Who is Travis? What’s the status of their relationship? Is he even somewhere in the crowd? Is she one of the Navy wives who came to town for the Fourth of July celebration and then joined their spouses for the cruise back to home port? Could this even be an attempt at shaming or is it instead her way of sharing the good news with family and friends, too?

What am I overlooking?

What’s your take? And which storyline would you develop?

 

Three flights of imagination

FLYING UNDER BLANKETS (sheets? or Navajo blankets?) with Photographer over mountains (starting out from Selah or Naches?) we wind up, after rocky and snowy stretches, Goat Rocks, say, over Vermont, other end of the country – a children’s camp, actually, high up a dirt road from a dream a few nights earlier …

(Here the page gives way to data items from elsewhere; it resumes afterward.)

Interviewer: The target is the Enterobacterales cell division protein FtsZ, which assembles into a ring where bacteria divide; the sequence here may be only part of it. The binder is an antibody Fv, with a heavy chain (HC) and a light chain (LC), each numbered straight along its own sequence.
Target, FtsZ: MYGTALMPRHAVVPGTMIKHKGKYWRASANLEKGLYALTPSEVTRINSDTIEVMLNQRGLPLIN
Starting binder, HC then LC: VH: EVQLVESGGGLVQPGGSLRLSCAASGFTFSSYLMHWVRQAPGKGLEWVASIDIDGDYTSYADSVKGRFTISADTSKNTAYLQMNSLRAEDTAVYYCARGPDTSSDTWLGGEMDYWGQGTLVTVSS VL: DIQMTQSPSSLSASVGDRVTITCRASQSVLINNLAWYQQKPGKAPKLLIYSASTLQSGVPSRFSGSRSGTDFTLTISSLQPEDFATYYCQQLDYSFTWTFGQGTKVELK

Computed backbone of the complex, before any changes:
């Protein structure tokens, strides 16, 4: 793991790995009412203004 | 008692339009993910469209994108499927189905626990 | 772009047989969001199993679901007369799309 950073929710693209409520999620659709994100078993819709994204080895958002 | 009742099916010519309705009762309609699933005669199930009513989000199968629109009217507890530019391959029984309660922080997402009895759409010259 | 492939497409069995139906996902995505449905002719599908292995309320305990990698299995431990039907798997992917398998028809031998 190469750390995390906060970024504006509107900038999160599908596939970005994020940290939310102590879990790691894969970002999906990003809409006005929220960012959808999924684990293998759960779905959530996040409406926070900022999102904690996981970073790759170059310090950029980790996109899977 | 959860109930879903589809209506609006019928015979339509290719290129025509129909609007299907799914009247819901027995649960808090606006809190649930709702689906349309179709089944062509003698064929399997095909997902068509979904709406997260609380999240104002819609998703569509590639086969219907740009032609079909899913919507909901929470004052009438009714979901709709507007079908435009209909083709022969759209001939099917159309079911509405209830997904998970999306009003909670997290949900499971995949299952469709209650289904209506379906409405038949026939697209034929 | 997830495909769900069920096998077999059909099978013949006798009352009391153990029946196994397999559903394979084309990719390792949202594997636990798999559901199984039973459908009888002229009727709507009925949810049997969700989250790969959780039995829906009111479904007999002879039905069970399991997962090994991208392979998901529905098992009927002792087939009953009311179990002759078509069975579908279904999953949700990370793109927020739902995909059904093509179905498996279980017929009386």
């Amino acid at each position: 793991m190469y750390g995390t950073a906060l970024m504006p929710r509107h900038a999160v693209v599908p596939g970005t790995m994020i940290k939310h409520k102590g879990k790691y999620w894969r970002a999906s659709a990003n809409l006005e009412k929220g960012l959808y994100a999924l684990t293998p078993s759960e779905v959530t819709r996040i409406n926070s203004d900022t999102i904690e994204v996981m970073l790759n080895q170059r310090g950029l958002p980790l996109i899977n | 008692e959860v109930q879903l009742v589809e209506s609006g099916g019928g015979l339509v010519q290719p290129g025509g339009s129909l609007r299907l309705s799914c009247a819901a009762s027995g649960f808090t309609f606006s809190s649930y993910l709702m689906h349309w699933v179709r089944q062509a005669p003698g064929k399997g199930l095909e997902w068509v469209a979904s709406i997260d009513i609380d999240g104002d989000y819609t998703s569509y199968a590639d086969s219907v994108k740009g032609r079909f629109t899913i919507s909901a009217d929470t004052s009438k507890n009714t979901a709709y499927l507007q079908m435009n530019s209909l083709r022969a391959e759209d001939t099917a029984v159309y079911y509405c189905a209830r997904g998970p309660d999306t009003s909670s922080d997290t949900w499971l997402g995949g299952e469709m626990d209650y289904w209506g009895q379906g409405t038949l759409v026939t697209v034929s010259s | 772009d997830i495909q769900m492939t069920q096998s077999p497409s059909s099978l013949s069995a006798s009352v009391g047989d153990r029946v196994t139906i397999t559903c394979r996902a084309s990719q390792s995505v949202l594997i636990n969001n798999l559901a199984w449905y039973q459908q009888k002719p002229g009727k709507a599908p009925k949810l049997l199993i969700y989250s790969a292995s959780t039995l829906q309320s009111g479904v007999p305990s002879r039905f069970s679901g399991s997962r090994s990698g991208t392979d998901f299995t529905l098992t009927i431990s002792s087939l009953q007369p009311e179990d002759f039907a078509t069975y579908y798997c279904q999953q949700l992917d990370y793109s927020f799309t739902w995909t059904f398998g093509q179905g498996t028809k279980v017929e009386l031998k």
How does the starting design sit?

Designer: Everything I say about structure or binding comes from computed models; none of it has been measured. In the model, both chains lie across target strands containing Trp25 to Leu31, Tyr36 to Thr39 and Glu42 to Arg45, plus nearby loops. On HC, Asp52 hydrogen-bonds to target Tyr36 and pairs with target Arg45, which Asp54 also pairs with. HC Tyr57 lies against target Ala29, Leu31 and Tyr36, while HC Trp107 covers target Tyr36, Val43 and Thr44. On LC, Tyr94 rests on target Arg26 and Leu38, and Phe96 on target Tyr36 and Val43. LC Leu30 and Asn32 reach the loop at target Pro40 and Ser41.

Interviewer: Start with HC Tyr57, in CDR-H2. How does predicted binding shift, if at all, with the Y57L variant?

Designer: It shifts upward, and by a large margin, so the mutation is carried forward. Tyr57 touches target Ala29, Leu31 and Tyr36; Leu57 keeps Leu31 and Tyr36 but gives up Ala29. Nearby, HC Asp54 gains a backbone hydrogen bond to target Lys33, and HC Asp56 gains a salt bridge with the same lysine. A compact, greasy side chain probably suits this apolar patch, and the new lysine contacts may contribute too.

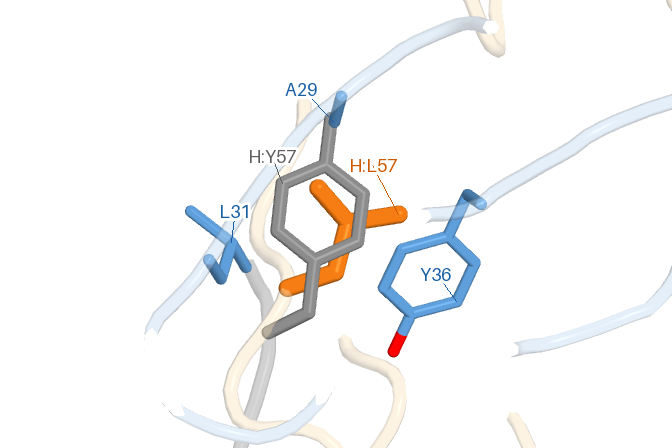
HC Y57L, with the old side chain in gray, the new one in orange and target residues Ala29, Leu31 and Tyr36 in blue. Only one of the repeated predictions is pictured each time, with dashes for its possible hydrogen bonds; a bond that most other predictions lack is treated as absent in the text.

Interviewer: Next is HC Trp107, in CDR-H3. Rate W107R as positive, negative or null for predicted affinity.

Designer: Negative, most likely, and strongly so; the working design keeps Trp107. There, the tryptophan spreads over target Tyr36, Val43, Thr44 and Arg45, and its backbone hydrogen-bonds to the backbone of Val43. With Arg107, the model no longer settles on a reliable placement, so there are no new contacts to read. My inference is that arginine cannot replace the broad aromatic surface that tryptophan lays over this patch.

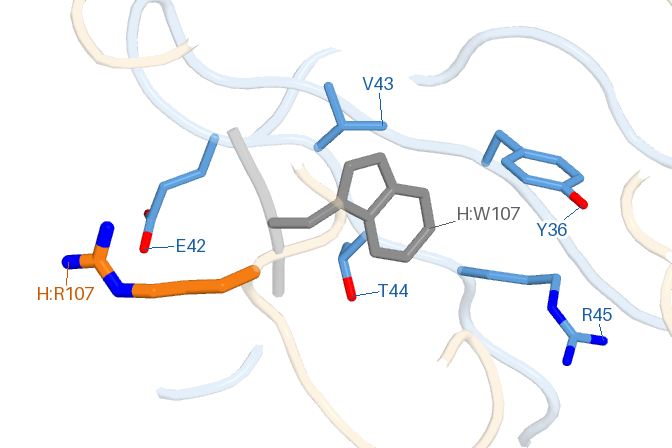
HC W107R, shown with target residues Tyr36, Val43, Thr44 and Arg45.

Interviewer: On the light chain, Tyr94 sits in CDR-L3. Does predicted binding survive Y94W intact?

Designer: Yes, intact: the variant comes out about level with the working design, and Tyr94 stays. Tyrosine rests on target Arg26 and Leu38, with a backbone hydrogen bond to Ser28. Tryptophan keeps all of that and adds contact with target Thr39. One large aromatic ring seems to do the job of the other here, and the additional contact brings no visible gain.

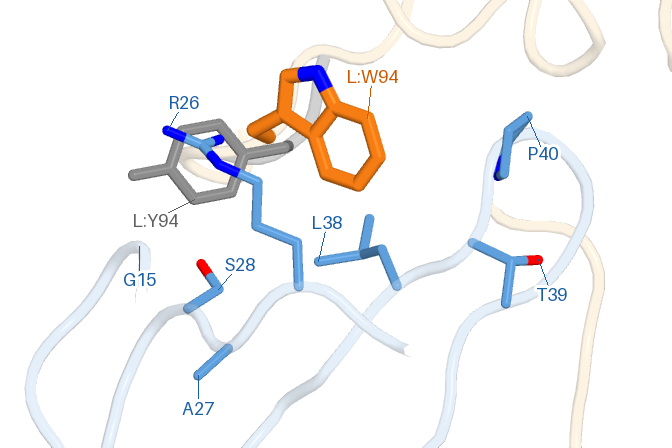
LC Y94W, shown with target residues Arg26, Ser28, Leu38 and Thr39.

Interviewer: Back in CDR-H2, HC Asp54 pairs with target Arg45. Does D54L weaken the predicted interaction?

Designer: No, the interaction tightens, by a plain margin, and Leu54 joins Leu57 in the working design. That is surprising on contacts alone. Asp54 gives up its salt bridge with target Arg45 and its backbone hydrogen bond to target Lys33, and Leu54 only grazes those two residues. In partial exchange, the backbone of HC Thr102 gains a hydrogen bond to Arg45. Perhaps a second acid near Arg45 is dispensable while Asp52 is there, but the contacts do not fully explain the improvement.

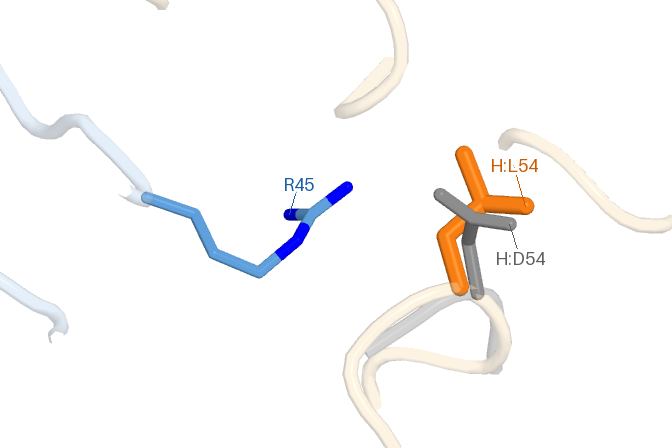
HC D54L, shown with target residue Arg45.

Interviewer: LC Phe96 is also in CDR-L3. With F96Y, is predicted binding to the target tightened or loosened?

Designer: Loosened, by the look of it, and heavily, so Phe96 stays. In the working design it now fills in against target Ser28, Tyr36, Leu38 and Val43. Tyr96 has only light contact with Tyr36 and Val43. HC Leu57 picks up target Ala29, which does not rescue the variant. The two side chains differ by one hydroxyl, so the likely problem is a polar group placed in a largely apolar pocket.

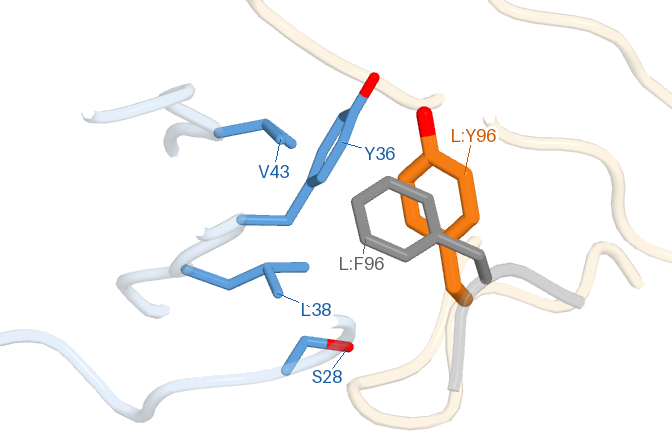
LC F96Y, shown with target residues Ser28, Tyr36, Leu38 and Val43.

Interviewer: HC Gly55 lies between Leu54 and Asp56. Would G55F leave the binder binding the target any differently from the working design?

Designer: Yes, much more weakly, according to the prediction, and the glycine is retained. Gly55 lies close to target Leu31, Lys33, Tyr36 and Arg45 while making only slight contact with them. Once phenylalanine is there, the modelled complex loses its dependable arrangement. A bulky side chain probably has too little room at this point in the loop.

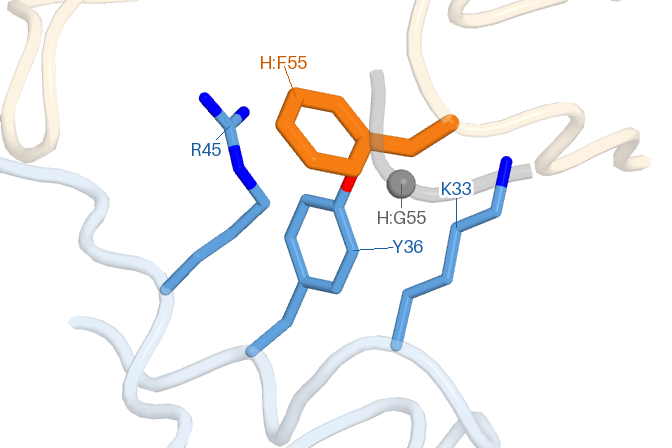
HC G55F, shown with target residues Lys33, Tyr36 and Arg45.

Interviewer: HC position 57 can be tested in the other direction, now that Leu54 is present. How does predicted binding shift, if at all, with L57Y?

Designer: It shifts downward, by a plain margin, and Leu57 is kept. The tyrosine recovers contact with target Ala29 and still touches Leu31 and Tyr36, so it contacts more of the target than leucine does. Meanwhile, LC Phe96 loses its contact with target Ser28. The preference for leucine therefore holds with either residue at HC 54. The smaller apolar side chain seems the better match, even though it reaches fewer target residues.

Freeform with or wearing a harness, hands free, touch of Yakima, touch of New England.

 

I’M GOING TO BE BURIED TOMORROW so go out with my friends or family on a sunny spring day, actually, that’s where it starts, on the country highway, looking up the intense green grass toward a plateau or leveling, with tombstones white in the sun … we climb and there see three new holes dug in the earth. One would be mine the next day.

Am I being buried alive?

 

DRIVING ALONG FLAT FARMLAND, like that of northwest Ohio. Great blue sky. Humming along, with a ditch full of water to my right; may be a small river. A small town looms on the horizon, with an elevated green bridge in front of it. First, it’s an interstate highway, and then a railroad. My companion and I discuss the possibilities ahead.

Pass under it and there’s a forced right turn. Everything turns dark and interior. (Hmm. Shades of the water-cage highway weeks earlier.) I overhear a young woman telling of a dream in which she, too, had a prominent bridge. I approach her, ask if her bridge was perpendicular to the highway, as mine was. No, it was beside it. Still, we’ve bridged a conversation. She’s wearing a black cocktail dress. Smiles slyly, seductively. We begin kissing. It’s only a momentary thing, one of us says.